> **TASK MATERIAL**

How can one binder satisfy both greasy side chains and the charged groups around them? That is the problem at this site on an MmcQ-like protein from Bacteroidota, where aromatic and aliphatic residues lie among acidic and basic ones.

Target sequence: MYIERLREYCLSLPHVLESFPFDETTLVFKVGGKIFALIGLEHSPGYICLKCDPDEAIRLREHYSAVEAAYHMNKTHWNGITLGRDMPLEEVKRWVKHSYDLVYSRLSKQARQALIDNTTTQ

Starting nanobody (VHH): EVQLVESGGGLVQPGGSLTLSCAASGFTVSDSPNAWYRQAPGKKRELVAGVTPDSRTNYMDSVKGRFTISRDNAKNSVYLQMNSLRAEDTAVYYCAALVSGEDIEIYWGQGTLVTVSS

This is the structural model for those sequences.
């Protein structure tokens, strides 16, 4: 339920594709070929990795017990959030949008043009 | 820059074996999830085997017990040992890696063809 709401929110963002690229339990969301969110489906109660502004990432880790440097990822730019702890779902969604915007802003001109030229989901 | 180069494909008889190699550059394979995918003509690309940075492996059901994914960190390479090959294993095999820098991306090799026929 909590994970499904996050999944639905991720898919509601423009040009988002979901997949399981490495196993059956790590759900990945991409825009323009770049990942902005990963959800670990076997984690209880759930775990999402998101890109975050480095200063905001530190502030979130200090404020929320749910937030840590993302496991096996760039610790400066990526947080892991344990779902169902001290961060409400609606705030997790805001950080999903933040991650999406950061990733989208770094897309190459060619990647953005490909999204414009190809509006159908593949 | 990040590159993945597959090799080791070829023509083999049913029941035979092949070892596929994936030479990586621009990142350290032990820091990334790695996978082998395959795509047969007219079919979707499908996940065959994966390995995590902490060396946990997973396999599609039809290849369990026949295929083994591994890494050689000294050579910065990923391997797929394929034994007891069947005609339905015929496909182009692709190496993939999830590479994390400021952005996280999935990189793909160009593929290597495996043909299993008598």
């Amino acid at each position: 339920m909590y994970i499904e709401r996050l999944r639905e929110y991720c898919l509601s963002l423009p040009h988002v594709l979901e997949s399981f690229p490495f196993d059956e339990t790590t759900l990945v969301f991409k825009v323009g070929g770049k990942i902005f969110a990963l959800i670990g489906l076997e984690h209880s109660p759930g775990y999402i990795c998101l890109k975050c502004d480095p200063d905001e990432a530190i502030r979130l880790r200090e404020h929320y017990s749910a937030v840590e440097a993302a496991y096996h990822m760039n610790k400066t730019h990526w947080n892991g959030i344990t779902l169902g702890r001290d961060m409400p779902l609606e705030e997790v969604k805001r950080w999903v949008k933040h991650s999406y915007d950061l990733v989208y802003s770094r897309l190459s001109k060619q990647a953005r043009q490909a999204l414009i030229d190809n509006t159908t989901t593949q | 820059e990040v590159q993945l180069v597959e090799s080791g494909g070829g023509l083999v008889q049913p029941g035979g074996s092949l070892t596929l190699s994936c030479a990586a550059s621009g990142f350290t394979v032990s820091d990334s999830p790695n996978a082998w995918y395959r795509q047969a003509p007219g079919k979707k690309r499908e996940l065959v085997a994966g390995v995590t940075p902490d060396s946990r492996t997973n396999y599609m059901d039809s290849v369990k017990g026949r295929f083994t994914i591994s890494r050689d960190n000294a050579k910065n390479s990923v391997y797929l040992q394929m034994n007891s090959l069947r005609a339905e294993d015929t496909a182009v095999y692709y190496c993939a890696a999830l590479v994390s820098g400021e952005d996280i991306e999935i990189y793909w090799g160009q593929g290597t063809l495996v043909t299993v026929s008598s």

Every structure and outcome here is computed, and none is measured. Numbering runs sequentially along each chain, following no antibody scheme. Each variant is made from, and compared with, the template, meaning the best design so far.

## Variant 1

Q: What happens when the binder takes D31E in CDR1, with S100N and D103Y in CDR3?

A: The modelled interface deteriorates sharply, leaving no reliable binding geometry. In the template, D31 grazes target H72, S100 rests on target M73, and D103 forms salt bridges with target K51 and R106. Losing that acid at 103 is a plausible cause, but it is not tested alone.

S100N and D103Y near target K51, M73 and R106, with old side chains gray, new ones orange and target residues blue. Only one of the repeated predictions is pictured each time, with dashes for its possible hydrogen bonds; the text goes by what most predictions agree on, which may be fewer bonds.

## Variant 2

> **HOW TO COMPLETE THIS TASK**
The answer is the data above, retyped exactly in full.

> **FINISHED TASK**
How can one binder satisfy both greasy side chains and the charged groups around them? That is the problem at this site on an MmcQ-like protein from Bacteroidota, where aromatic and aliphatic residues lie among acidic and basic ones.

Target sequence: MYIERLREYCLSLPHVLESFPFDETTLVFKVGGKIFALIGLEHSPGYICLKCDPDEAIRLREHYSAVEAAYHMNKTHWNGITLGRDMPLEEVKRWVKHSYDLVYSRLSKQARQALIDNTTTQ

Starting nanobody (VHH): EVQLVESGGGLVQPGGSLTLSCAASGFTVSDSPNAWYRQAPGKKRELVAGVTPDSRTNYMDSVKGRFTISRDNAKNSVYLQMNSLRAEDTAVYYCAALVSGEDIEIYWGQGTLVTVSS

This is the structural model for those sequences.
């Protein structure tokens, strides 16, 4: 339920594709070929990795017990959030949008043009 | 820059074996999830085997017990040992890696063809 709401929110963002690229339990969301969110489906109660502004990432880790440097990822730019702890779902969604915007802003001109030229989901 | 180069494909008889190699550059394979995918003509690309940075492996059901994914960190390479090959294993095999820098991306090799026929 909590994970499904996050999944639905991720898919509601423009040009988002979901997949399981490495196993059956790590759900990945991409825009323009770049990942902005990963959800670990076997984690209880759930775990999402998101890109975050480095200063905001530190502030979130200090404020929320749910937030840590993302496991096996760039610790400066990526947080892991344990779902169902001290961060409400609606705030997790805001950080999903933040991650999406950061990733989208770094897309190459060619990647953005490909999204414009190809509006159908593949 | 990040590159993945597959090799080791070829023509083999049913029941035979092949070892596929994936030479990586621009990142350290032990820091990334790695996978082998395959795509047969007219079919979707499908996940065959994966390995995590902490060396946990997973396999599609039809290849369990026949295929083994591994890494050689000294050579910065990923391997797929394929034994007891069947005609339905015929496909182009692709190496993939999830590479994390400021952005996280999935990189793909160009593929290597495996043909299993008598």
């Amino acid at each position: 339920m909590y994970i499904e709401r996050l999944r639905e929110y991720c898919l509601s963002l423009p040009h988002v594709l979901e997949s399981f690229p490495f196993d059956e339990t790590t759900l990945v969301f991409k825009v323009g070929g770049k990942i902005f969110a990963l959800i670990g489906l076997e984690h209880s109660p759930g775990y999402i990795c998101l890109k975050c502004d480095p200063d905001e990432a530190i502030r979130l880790r200090e404020h929320y017990s749910a937030v840590e440097a993302a496991y096996h990822m760039n610790k400066t730019h990526w947080n892991g959030i344990t779902l169902g702890r001290d961060m409400p779902l609606e705030e997790v969604k805001r950080w999903v949008k933040h991650s999406y915007d950061l990733v989208y802003s770094r897309l190459s001109k060619q990647a953005r043009q490909a999204l414009i030229d190809n509006t159908t989901t593949q | 820059e990040v590159q993945l180069v597959e090799s080791g494909g070829g023509l083999v008889q049913p029941g035979g074996s092949l070892t596929l190699s994936c030479a990586a550059s621009g990142f350290t394979v032990s820091d990334s999830p790695n996978a082998w995918y395959r795509q047969a003509p007219g079919k979707k690309r499908e996940l065959v085997a994966g390995v995590t940075p902490d060396s946990r492996t997973n396999y599609m059901d039809s290849v369990k017990g026949r295929f083994t994914i591994s890494r050689d960190n000294a050579k910065n390479s990923v391997y797929l040992q394929m034994n007891s090959l069947r005609a339905e294993d015929t496909a182009v095999y692709y190496c993939a890696a999830l590479v994390s820098g400021e952005d996280i991306e999935i990189y793909w090799g160009q593929g290597t063809l495996v043909t299993v026929s008598s």

Every structure and outcome here is computed, and none is measured. Numbering runs sequentially along each chain, following no antibody scheme. Each variant is made from, and compared with, the template, meaning the best design so far.

## Variant 1

Q: What happens when the binder takes D31E in CDR1, with S100N and D103Y in CDR3?

A: The modelled interface deteriorates sharply, leaving no reliable binding geometry. In the template, D31 grazes target H72, S100 rests on target M73, and D103 forms salt bridges with target K51 and R106. Losing that acid at 103 is a plausible cause, but it is not tested alone.

S100N and D103Y near target K51, M73 and R106, with old side chains gray, new ones orange and target residues blue. Only one of the repeated predictions is pictured each time, with dashes for its possible hydrogen bonds; the text goes by what most predictions agree on, which may be fewer bonds.

## Variant 2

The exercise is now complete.